Elm Street in Montpelier, after the flooding in recent days.
thevpo.org
Elm Street in Montpelier, after the flooding in recent days.
Voices

Our huge and largely unspoken climate justice issue

The poor and working-class people live in low-lying areas prone to flooding because that’s where the affordable housing is

MONTPELIER — One low-lying stretch of Elm Street in Montpelier, one block over from Main, runs parallel to the North Branch of the Winooski River. It's one of thousands of similar city and town streets where poor and working- class people live.

Or used to, anyway. Where they live now, I have no idea.

Vermont's cities and towns were largely built along waterways, which were used as open sewers for industries of all kinds. That's why your typical Vermont town has its back to the river. Nobody wanted to be anywhere near it.

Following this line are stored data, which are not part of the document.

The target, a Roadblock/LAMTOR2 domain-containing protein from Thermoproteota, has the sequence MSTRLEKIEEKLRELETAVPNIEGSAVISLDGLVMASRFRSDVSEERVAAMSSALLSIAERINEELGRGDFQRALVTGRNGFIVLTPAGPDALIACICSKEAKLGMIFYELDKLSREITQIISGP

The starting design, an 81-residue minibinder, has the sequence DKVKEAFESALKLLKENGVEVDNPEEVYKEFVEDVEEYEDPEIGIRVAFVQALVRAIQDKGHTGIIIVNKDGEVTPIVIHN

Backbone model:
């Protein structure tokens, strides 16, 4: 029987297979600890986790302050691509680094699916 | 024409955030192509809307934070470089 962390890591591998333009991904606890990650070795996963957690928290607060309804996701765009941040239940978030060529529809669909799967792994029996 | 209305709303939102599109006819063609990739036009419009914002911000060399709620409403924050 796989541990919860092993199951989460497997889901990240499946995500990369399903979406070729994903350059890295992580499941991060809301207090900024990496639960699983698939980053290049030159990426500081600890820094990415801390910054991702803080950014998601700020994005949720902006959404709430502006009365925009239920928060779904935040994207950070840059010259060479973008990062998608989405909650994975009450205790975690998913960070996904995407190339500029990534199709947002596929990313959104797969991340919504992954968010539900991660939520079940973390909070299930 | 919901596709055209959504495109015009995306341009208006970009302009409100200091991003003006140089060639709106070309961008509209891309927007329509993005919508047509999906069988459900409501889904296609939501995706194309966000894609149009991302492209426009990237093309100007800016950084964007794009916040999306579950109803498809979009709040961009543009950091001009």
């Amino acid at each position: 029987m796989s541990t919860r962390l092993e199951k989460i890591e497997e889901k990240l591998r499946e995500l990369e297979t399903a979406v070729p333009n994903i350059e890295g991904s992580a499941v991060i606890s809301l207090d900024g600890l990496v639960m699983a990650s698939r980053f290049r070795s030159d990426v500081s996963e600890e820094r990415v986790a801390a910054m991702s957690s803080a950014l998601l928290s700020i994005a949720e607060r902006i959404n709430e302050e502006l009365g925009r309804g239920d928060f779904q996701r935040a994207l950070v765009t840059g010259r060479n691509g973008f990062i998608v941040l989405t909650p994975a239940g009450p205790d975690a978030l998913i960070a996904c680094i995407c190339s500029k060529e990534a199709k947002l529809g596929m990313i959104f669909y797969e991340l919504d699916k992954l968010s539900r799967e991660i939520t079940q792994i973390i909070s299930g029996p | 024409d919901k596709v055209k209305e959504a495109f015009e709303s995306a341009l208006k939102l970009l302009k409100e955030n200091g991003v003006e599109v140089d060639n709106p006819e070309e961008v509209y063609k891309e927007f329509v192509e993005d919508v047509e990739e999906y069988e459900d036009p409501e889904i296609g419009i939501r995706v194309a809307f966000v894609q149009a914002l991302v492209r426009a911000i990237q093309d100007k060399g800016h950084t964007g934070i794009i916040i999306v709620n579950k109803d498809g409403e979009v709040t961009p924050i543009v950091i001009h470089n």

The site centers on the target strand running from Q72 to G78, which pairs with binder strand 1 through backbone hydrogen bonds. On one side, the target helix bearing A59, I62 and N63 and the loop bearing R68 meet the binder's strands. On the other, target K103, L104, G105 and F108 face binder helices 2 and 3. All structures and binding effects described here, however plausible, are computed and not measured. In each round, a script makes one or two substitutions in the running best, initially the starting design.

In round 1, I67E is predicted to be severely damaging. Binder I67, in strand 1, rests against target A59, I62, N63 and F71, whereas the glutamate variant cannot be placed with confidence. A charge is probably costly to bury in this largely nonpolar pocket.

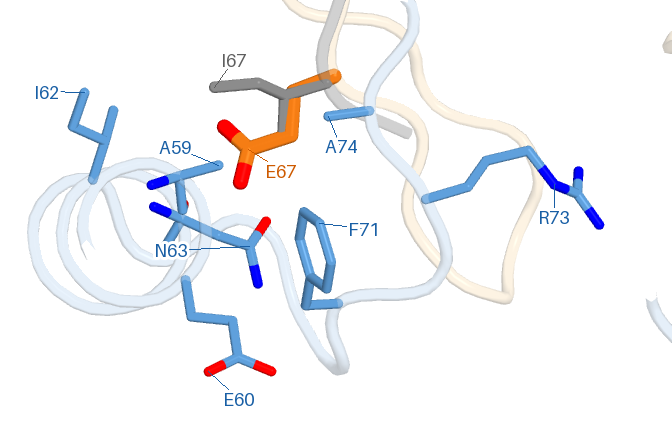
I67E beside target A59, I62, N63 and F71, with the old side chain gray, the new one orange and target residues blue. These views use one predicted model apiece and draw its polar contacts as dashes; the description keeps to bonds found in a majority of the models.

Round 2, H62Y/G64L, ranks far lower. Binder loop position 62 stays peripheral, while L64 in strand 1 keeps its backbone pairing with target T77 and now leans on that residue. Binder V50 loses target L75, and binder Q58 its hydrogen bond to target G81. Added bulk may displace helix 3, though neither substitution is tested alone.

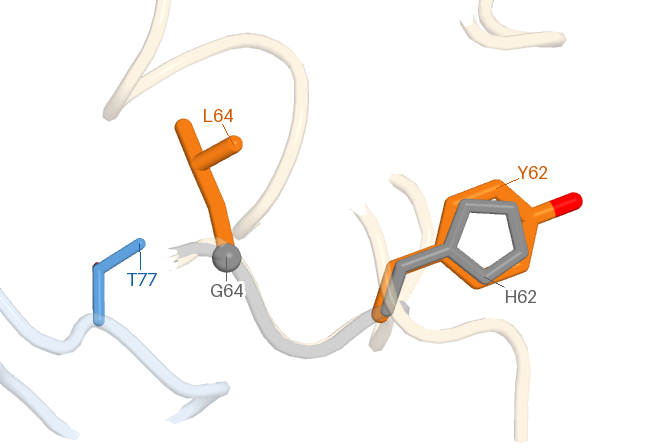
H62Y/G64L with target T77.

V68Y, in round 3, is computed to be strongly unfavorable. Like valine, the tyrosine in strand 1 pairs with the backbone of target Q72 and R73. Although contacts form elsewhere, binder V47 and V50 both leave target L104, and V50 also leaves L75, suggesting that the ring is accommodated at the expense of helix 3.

So, of course, that's where the poor and working class people lived while their bosses took the high ground. And still today, the poor and working-class people live in low-lying areas prone to flooding because that's where the affordable housing is.

Those areas are more and more flood-prone as climate change bears its fangs. It's a huge and largely unspoken climate justice issue that we have yet to address in any comprehensive or meaningful way.

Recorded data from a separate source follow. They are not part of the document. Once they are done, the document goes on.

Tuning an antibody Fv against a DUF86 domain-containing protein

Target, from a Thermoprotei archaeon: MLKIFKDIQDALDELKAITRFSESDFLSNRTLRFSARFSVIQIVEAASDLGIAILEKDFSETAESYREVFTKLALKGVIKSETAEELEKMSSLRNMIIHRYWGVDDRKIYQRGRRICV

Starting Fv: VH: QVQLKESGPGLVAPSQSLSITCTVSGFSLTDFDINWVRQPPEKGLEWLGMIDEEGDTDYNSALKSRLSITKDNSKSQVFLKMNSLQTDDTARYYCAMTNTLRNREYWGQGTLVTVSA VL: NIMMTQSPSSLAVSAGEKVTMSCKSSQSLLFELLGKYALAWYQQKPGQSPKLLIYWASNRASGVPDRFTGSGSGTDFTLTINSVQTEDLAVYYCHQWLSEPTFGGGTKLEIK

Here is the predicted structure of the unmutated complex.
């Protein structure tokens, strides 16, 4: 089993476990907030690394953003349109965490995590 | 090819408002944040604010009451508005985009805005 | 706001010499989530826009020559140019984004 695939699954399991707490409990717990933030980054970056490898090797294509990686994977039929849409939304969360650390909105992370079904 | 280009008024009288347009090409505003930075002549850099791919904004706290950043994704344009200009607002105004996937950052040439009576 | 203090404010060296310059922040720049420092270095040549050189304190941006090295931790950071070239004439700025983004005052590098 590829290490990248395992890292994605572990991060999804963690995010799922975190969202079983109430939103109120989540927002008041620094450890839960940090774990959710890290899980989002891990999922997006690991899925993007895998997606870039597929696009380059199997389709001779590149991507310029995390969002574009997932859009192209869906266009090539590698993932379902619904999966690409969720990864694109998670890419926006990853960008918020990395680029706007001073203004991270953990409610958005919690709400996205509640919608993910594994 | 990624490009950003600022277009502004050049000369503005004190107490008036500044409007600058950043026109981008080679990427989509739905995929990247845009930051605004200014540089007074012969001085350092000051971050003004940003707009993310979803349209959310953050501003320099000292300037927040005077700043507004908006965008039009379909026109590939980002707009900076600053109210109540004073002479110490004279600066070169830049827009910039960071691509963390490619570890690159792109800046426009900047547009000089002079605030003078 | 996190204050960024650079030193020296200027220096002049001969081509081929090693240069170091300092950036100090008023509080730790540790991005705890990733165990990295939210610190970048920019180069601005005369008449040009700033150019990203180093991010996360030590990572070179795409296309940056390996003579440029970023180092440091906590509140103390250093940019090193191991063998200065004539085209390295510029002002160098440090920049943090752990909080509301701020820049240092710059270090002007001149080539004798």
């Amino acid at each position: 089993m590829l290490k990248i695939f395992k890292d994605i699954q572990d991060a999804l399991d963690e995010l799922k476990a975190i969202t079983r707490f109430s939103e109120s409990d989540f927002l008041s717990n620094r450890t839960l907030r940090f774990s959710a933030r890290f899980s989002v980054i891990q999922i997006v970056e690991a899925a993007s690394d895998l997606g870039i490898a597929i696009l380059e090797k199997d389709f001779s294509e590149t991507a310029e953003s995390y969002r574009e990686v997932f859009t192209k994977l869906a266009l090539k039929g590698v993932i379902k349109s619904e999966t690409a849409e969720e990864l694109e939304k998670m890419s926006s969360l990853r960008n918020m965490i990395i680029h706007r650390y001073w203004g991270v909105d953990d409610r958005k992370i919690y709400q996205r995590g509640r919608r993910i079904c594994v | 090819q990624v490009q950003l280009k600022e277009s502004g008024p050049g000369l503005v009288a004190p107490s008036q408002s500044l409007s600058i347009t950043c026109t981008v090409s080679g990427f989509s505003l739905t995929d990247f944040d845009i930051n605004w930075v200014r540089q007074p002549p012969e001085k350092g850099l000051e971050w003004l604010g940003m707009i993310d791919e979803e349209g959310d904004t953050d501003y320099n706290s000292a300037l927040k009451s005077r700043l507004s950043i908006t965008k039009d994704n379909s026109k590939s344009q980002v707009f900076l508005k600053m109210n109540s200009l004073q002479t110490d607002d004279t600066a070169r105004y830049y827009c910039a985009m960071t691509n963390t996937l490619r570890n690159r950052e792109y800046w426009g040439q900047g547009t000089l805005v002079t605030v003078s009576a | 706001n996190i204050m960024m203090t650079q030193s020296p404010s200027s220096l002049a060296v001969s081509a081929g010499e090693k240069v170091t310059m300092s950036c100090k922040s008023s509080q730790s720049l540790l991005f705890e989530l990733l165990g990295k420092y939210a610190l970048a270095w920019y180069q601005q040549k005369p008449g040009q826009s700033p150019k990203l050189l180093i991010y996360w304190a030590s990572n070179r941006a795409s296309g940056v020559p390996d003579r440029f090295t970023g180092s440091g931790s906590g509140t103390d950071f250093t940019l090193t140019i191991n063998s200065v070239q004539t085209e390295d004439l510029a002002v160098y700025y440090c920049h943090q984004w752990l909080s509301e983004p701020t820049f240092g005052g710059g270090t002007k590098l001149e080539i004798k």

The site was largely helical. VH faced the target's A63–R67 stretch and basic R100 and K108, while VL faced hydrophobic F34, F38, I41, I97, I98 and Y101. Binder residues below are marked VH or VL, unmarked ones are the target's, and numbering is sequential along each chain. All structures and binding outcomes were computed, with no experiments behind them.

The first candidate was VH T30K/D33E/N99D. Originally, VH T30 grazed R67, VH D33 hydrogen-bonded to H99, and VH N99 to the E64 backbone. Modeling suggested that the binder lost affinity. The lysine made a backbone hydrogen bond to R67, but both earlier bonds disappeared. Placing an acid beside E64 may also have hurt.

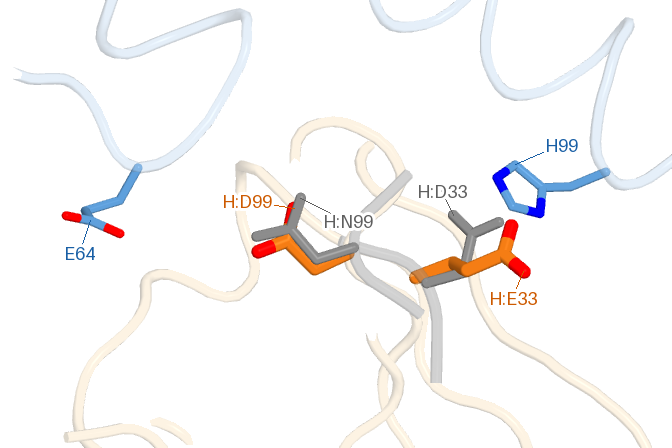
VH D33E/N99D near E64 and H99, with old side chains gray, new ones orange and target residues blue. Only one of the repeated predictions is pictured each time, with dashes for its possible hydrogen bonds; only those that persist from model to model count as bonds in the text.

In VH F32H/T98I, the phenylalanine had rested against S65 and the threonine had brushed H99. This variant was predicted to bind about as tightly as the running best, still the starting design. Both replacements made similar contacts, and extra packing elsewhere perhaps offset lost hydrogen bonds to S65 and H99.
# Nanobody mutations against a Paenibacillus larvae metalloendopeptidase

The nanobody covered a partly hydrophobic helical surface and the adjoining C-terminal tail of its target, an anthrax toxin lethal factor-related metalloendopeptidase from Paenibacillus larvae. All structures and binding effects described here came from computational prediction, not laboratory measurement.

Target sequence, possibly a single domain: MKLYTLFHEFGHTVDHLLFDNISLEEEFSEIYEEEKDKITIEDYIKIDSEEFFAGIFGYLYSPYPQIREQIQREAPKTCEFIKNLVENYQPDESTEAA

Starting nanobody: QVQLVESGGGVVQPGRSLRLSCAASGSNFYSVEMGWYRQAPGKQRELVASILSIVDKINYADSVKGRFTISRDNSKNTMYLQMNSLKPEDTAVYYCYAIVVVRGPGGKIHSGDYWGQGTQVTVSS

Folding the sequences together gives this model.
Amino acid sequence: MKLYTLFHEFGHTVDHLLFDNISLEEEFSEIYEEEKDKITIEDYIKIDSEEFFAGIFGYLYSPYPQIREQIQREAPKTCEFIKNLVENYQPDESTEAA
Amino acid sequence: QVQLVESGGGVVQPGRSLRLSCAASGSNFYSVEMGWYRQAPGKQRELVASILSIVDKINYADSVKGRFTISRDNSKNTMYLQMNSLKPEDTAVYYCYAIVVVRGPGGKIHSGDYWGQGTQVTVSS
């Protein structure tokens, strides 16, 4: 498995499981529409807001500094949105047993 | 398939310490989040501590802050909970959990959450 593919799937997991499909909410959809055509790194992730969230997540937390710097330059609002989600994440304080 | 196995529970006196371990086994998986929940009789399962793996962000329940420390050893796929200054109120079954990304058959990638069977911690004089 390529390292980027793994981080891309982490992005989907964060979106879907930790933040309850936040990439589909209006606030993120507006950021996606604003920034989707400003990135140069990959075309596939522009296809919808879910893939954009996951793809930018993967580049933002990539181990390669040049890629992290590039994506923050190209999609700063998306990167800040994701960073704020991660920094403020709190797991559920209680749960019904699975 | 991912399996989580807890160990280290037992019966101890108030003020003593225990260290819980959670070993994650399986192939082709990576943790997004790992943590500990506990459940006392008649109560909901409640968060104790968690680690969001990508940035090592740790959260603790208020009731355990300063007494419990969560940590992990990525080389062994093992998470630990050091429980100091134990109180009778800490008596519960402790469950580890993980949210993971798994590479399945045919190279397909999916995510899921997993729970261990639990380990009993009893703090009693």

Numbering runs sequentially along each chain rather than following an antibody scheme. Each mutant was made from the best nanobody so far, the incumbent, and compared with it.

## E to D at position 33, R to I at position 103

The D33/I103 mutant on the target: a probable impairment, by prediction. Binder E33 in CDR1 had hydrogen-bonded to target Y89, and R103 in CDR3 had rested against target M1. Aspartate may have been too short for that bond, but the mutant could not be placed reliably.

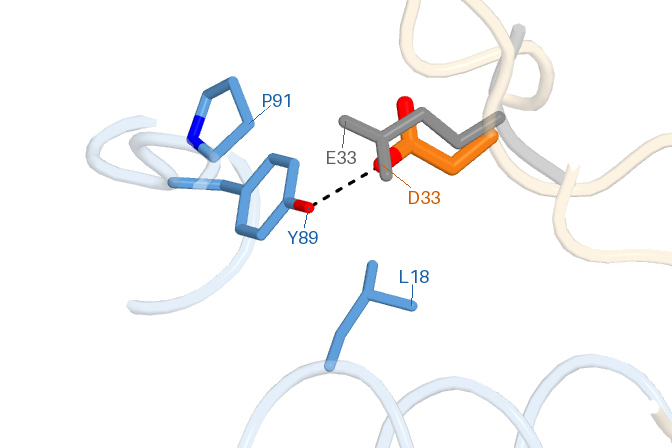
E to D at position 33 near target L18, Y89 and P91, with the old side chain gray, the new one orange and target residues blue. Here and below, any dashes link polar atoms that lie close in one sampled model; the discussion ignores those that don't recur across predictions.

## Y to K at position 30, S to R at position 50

In the meantime, how many of those people have just joined the ranks of the unhoused - just as Our Betters have shut down eligibility to the motel voucher program except in rare circumstances?

We already had the second-highest homeless rate in the country. We'd evicted hundreds of households in June. Our Betters just created restrictive new rules for voucher eligibility designed to get people the hell out of the motels as quickly as possible.

How much of our completely inadequate rental stock is now unlivable? How much is unsalvageable? Do we know?

* * *

Maybe it's too soon to expect that kind of comprehensive survey. But I do know this: There are thousands of Vermonters, or tens of thousands, who had stable housing arrangements on Sunday, July 9, and lost them on Monday or Tuesday.

Our Betters told us over and over again that they simply couldn't afford to keep the voucher program open until better arrangements could be made. They enacted a restrictive and punitive extension of the program - and didn't appropriate any funds to pay for even that inadequate measure. Until the flooding last week, we could reasonably expect that there'd be enough money around to keep the vouchers coming. But now?

I know that federal disaster aid will pay for a lot of the recovery. But it will take time. Will we get money to reopen the voucher system? Will we get FEMA trailers? Will we get tents from the National Guard?

Possibly. Meanwhile, there's a whole lot of unmitigated misery out there.

Oh, but what about Vermont Strong? Neighbors helping neighbors? Truckloads of emergency supplies being donated? People just showing up to work all day in punishing heat?

All true. But an inadequate substitute for a systematic approach, no matter how noble and selfless we True Vermonters might be.

And in all the brave posturing at press conferences, we have yet to see how our government will respond to a massive exacerbation of a housing/homelessness problem that was already a stain on our carefully tended image.

* * *

Sooner or later, I suspect, we're going to get a shrug of the collective shoulders. We're doing what we can, Our Betters will say. We simply can't afford to do more.

OK, fine. But three things.

First, please take the same approach to restoring infrastructure and helping businesses.

Second, stop with the platitudes about Protecting the Most Vulnerable. Because you haven't been, and I doubt you're going to start now that the scope of the problem has broadened significantly.

And third, devise a program to create abundant low-income housing that's not in flood plains.